Zak stood back from the painting and announced, at last, that the picture was coming up a treat. Speedy looked like a pink poodle who’d won a prize. Gabriel should paint him with a rosette on his chest, or even on his fly.
Later, as Zak read Gabriel the latest version of the script and Gabriel made drawings and notes, a girl walked in, as girls do. Ramona was the sixteen-year-old friend of one of Zak’s ‘steps’. She looked as though she could have been one of Degas’s dancers. As Gabriel would never be able to address her sanely, he consulted Archie, his own agony aunt.
Archie told Gabriel to close his mouth and be lulling, seductive, kind. He reminded him of something Jake said. ‘If you become a director, not only will you have the opportunity to speak at inordinate length about the awfulness of other directors, the book you’ve read and the films you’ve made, while people listen, because they have to, you will also get girls. Quite a lot of women like cameras, you will find.’
Gabriel informed Ramona, ‘We’re making a short film, in the summer. How would you like to be in it — or at least audition?’

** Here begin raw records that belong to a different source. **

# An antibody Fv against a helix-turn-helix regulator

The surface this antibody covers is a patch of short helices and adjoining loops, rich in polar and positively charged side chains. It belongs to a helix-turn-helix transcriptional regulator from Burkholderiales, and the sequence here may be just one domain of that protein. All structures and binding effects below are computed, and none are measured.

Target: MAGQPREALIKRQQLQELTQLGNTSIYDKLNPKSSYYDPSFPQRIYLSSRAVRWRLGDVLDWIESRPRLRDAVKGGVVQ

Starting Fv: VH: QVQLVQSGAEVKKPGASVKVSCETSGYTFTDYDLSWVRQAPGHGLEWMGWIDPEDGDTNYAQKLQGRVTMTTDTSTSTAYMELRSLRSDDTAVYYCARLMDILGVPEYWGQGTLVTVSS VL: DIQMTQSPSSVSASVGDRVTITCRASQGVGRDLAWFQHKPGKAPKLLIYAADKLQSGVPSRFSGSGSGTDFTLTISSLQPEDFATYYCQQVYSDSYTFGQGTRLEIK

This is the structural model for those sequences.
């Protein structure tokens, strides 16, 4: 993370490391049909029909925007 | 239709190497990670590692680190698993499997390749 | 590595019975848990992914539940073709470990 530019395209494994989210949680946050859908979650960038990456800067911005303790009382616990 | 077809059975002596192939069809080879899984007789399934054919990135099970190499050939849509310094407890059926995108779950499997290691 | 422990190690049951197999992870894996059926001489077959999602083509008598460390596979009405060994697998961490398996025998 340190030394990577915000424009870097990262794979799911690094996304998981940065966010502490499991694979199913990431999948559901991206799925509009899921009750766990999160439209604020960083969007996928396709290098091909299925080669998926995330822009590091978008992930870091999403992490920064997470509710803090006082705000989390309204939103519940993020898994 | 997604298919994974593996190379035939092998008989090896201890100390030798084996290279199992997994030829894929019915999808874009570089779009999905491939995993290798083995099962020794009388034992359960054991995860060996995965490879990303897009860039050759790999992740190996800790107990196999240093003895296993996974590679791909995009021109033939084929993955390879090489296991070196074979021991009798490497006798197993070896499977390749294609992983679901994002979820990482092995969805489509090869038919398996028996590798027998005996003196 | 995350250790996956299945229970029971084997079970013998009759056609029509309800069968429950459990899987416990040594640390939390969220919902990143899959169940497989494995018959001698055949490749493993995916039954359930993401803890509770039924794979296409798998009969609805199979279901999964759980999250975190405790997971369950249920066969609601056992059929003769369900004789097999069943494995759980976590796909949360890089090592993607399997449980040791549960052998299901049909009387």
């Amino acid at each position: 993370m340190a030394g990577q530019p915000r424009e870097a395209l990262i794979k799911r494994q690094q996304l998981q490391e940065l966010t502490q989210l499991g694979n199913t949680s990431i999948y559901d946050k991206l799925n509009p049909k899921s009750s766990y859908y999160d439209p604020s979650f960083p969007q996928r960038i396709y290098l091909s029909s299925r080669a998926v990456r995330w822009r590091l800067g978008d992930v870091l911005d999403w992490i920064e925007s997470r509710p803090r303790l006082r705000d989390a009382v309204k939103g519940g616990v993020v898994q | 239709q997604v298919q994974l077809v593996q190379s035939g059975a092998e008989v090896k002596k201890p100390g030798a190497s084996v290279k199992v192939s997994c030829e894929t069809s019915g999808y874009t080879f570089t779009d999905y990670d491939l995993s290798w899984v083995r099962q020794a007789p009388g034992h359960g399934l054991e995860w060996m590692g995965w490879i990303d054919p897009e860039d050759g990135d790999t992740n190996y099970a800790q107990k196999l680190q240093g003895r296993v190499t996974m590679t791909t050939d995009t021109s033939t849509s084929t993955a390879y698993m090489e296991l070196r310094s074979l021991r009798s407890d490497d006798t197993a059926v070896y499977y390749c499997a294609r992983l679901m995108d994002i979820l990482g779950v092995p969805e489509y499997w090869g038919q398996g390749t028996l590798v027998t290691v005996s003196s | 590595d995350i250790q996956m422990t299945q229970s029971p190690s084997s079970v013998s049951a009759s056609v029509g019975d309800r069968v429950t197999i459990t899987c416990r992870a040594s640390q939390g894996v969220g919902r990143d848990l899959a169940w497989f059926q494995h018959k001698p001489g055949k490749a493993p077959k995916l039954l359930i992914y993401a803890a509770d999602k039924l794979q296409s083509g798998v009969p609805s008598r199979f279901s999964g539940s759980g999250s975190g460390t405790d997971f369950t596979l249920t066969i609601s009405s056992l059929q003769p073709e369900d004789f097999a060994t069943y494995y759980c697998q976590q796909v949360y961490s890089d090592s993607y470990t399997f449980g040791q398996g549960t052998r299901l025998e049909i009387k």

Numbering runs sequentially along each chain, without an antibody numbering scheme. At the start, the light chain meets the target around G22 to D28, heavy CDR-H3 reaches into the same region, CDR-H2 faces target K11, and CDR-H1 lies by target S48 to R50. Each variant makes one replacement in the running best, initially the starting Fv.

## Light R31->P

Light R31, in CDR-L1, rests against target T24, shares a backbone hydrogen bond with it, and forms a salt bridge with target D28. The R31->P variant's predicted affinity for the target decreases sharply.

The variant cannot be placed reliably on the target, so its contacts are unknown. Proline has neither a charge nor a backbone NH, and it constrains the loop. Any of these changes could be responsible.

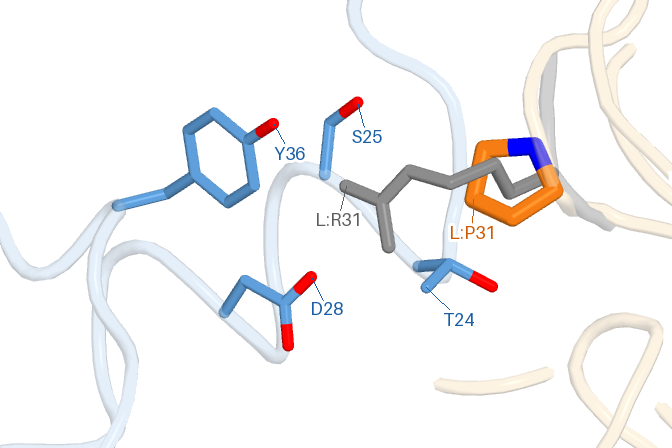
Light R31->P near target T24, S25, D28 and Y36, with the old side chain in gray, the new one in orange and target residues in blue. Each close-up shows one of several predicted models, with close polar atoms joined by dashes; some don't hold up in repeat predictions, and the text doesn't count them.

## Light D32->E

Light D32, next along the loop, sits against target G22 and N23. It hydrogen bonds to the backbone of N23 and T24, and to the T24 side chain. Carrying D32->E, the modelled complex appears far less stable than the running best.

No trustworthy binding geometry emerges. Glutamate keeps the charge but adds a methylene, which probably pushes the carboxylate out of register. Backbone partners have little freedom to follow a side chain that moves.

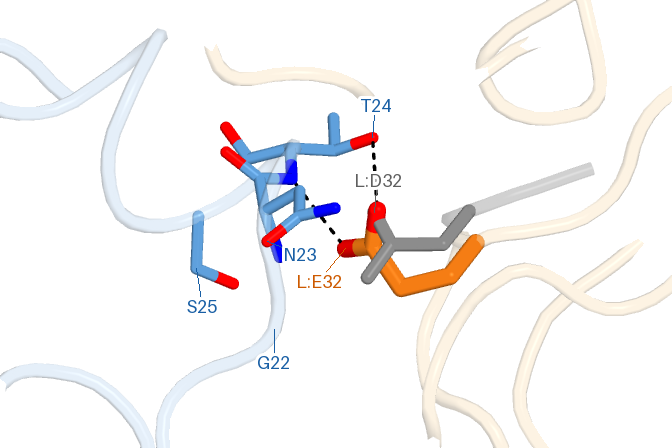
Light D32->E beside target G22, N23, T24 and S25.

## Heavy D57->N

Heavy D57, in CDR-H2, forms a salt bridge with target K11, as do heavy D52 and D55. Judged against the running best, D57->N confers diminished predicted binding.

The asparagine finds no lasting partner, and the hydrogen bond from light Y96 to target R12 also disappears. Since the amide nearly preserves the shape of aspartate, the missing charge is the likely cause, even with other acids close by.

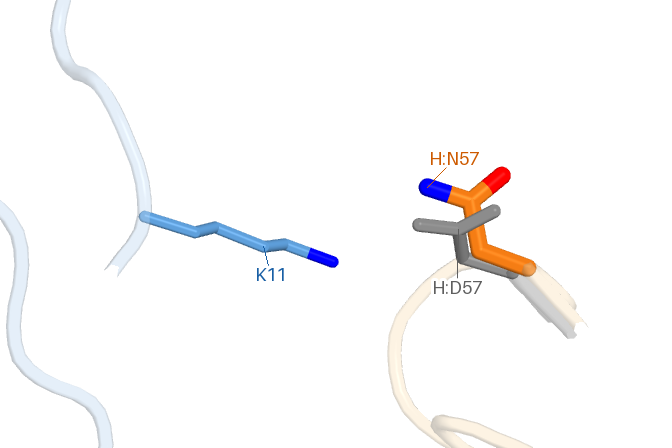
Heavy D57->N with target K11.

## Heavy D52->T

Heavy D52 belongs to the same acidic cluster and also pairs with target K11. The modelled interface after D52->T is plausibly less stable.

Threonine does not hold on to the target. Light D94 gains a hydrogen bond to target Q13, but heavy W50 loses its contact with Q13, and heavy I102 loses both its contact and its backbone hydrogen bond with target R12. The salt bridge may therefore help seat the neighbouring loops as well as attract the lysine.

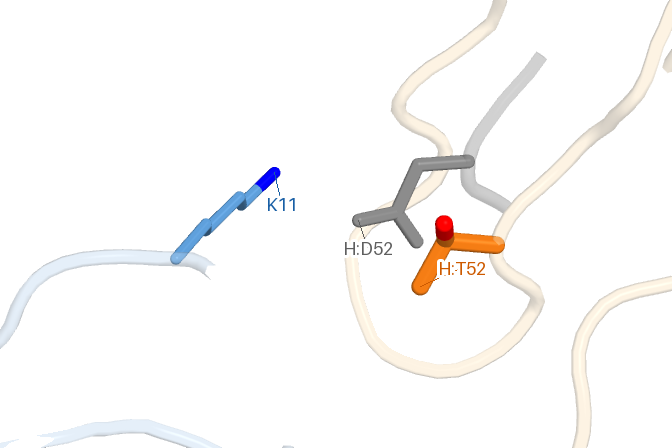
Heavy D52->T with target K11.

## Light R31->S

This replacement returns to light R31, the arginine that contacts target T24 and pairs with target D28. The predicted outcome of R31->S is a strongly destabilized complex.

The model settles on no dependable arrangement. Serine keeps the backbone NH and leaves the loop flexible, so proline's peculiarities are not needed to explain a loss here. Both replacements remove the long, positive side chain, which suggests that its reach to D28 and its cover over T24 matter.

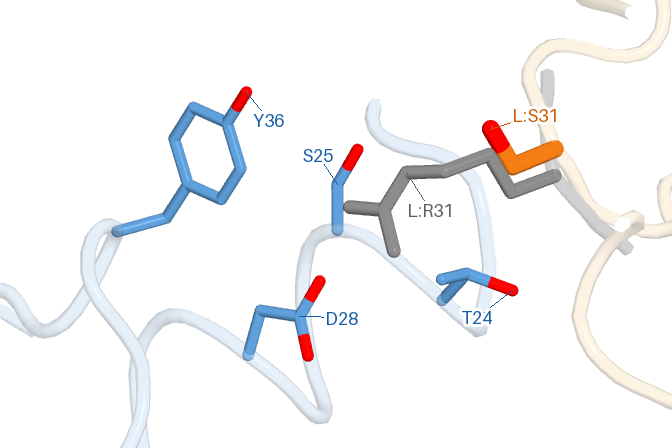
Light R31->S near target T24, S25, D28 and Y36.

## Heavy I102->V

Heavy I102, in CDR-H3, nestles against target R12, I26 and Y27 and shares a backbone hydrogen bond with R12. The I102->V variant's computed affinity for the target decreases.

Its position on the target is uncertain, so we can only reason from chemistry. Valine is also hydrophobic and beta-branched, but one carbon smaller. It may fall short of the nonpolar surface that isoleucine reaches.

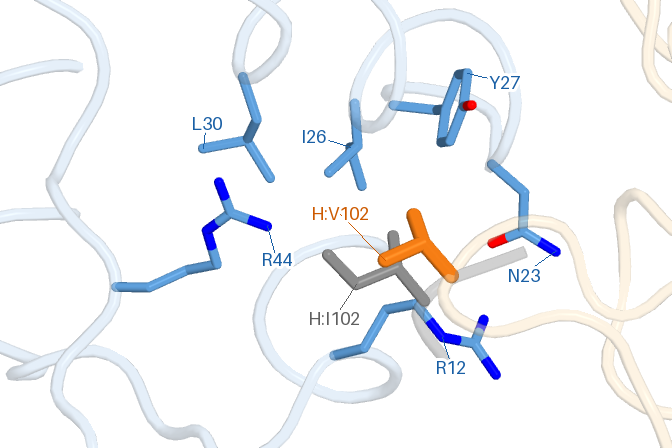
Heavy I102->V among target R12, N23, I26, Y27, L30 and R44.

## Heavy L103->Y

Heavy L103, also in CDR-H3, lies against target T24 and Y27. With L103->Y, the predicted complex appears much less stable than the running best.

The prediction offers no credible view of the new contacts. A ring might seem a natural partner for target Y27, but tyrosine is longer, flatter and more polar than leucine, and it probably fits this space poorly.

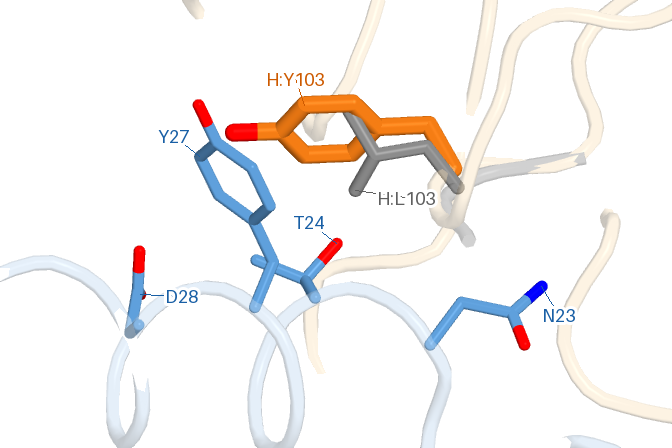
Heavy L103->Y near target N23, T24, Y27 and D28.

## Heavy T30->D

Her beautiful lips guarded the tongue of an asp. ‘How do you know I want to be an actress? Do I look like an exhibitionist? Show me the story and I’ll give it my fullest consideration.’
‘Your fullest consideration, eh?’
‘That’s right. It better be good.’
Gabriel was staring at her. When she left, she kissed him on the cheek.
That night Gabriel and Zak worked on the script until late, writing, making shot lists and acting out various scenes, as well as trying out possible music. When Gabriel felt tempted to dismiss their work as frivolity, as being not-quite-adult, he thought of Lester on his hands and knees on the floor, as serious as anything about a picture and a few words.
In the morning, as Gabriel and his father breakfasted together, Dad tried to discuss his students, which was difficult, as Hannah felt impelled to produce a show. She’d get on her knees and scrub like a martyr at the feet of Christ, occasionally looking up at her employer with imploring eyes. Gabriel had never known her to clean either under or inside anything but now you could have snacked on any surface or licked any crevice. Nevertheless, Dad felt uncomfortable: although he was used to his wife working in front of him, anyone else made him feel guilty. He had remained an egalitarian in theory.
‘Thank you, Hannah,’ he’d say, a phrase he’d heard the upper classes use in films, hoping that this would somehow make her disappear. But she merely took it as gratitude, to which she soon became addicted, following Dad around with a basket full of cleaning equipment, in the hope of more praise.